Prompt -
In the following listing, find the lines containing "EVQLVESGGGLVQPGGSLRLSCAASGFTFMVKSMTWVRQAPGKGLEWVSYIRNFGGSTYYADSVKGRFTISRDNSKNTLYLQMNSLRAEDTAVYYCARSKAWSPSSRLSVWGQGTLVTVSS" and report them.

*** Block opens ***

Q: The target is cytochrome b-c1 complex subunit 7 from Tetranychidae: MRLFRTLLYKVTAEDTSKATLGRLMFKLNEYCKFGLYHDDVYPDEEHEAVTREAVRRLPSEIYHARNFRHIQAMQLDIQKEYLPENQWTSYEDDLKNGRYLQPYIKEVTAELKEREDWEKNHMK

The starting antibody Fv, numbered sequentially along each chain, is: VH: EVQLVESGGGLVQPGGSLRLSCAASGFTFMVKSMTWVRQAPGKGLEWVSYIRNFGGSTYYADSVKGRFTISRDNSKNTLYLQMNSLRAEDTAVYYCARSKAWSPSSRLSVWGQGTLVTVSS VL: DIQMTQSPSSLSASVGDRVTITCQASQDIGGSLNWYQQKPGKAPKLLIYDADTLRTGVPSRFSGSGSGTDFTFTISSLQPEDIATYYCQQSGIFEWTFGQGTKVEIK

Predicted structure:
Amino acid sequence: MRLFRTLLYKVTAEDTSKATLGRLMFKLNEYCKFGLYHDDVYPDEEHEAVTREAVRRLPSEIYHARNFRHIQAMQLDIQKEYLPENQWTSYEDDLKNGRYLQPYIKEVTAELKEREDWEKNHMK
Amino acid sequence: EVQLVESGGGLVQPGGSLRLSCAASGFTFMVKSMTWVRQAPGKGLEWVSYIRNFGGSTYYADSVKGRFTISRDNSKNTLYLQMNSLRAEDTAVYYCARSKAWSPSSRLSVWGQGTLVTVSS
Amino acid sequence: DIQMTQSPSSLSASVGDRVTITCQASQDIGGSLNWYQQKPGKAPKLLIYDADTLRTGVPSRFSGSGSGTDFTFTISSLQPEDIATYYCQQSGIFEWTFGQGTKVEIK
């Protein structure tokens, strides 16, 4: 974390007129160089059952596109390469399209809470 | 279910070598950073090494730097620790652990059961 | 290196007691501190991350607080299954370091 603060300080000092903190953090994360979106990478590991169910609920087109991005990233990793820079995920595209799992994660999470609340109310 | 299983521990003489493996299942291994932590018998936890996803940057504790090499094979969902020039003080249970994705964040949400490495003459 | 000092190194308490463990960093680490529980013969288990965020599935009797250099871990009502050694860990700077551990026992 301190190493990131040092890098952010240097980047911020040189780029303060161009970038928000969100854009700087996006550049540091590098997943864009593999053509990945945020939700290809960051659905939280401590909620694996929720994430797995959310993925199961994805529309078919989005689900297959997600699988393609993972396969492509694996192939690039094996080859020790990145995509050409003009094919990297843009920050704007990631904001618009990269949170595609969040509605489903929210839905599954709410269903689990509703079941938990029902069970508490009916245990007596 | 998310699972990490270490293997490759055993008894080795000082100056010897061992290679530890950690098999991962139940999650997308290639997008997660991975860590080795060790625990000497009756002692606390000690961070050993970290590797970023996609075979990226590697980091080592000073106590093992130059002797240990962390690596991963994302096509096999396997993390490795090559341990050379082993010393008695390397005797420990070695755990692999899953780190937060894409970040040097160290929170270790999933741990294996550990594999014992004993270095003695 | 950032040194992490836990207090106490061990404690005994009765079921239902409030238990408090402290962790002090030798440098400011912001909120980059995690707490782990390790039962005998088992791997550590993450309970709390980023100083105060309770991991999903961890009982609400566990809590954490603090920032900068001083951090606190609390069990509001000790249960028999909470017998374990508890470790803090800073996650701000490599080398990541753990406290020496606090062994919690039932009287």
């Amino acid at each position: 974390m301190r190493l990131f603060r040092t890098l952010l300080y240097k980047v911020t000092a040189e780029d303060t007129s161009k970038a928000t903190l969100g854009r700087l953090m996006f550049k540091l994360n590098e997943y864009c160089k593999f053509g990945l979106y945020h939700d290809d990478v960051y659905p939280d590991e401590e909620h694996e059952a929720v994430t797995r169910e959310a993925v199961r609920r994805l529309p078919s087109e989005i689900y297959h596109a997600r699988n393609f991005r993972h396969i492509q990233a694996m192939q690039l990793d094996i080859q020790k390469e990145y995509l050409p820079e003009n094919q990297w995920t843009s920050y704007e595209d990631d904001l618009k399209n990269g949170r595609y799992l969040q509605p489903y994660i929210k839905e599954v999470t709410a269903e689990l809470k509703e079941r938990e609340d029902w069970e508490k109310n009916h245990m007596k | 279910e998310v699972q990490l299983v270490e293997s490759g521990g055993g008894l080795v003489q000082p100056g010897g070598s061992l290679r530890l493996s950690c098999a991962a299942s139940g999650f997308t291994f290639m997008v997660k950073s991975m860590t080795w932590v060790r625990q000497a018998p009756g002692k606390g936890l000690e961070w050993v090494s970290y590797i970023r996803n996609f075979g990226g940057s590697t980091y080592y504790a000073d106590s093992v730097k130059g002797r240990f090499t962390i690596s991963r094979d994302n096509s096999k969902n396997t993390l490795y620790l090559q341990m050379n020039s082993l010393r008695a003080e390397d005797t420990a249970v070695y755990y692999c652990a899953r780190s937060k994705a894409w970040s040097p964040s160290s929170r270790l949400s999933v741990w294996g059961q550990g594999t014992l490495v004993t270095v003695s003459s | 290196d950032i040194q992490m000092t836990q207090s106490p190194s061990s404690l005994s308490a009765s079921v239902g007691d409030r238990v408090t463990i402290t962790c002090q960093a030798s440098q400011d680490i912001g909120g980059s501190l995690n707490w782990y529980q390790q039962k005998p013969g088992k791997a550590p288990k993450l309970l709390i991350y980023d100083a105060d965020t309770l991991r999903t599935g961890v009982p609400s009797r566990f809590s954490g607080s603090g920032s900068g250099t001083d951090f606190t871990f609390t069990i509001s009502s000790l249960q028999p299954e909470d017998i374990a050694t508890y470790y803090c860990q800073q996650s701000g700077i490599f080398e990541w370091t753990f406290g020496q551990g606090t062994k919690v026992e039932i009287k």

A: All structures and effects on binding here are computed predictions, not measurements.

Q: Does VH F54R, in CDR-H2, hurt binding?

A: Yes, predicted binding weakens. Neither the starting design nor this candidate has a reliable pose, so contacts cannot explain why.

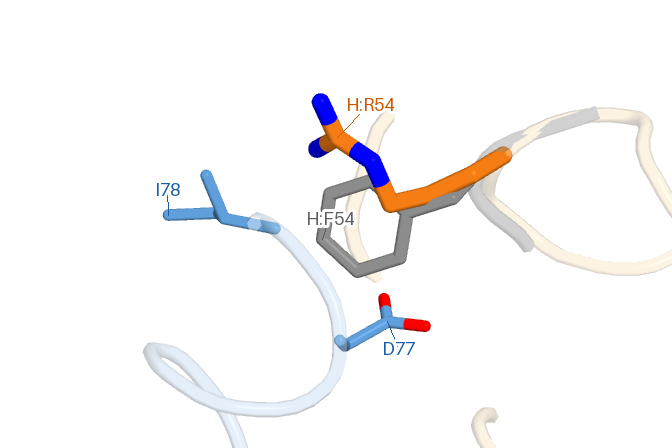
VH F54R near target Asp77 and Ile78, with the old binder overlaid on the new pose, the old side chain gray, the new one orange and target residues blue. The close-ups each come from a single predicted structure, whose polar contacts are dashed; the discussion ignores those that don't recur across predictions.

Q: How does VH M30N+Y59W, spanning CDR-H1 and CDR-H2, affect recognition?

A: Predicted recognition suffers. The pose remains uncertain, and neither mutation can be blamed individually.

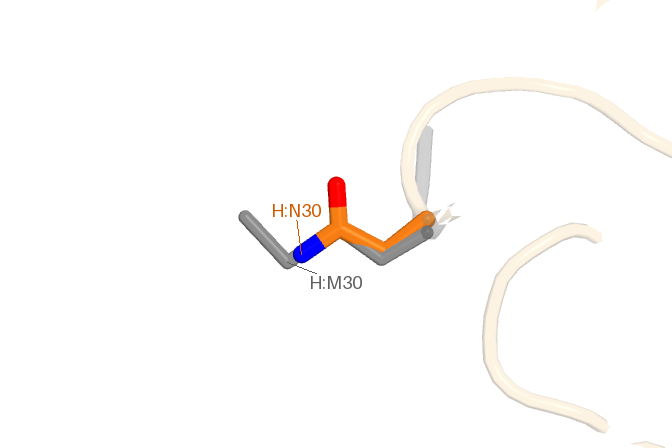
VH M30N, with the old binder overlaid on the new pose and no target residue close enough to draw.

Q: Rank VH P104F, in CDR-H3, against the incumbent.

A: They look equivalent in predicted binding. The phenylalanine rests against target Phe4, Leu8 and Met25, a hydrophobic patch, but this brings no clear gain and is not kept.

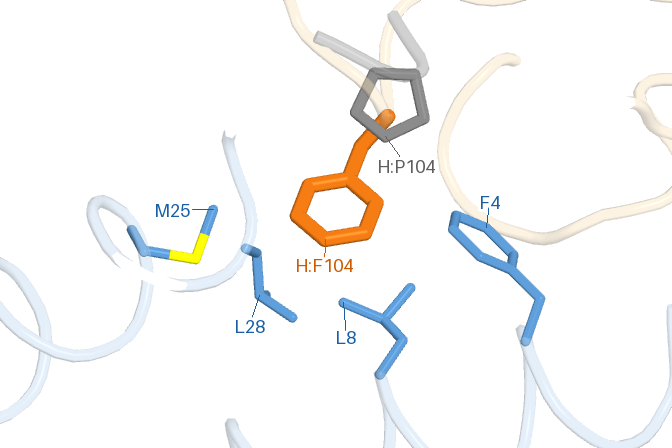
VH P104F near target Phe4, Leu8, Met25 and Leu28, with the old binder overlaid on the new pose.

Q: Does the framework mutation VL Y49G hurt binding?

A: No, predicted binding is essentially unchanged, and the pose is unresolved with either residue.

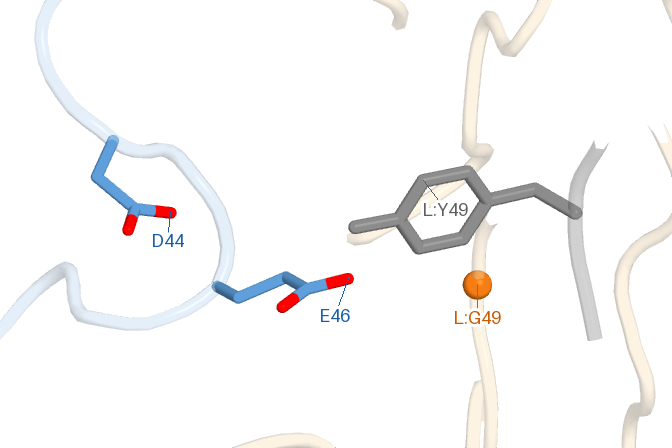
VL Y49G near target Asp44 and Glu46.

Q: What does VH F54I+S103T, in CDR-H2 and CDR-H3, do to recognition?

*** Block closes ***

Answer to this task -
The starting antibody Fv, numbered sequentially along each chain, is: VH: EVQLVESGGGLVQPGGSLRLSCAASGFTFMVKSMTWVRQAPGKGLEWVSYIRNFGGSTYYADSVKGRFTISRDNSKNTLYLQMNSLRAEDTAVYYCARSKAWSPSSRLSVWGQGTLVTVSS VL: DIQMTQSPSSLSASVGDRVTITCQASQDIGGSLNWYQQKPGKAPKLLIYDADTLRTGVPSRFSGSGSGTDFTFTISSLQPEDIATYYCQQSGIFEWTFGQGTKVEIK
Amino acid sequence: EVQLVESGGGLVQPGGSLRLSCAASGFTFMVKSMTWVRQAPGKGLEWVSYIRNFGGSTYYADSVKGRFTISRDNSKNTLYLQMNSLRAEDTAVYYCARSKAWSPSSRLSVWGQGTLVTVSS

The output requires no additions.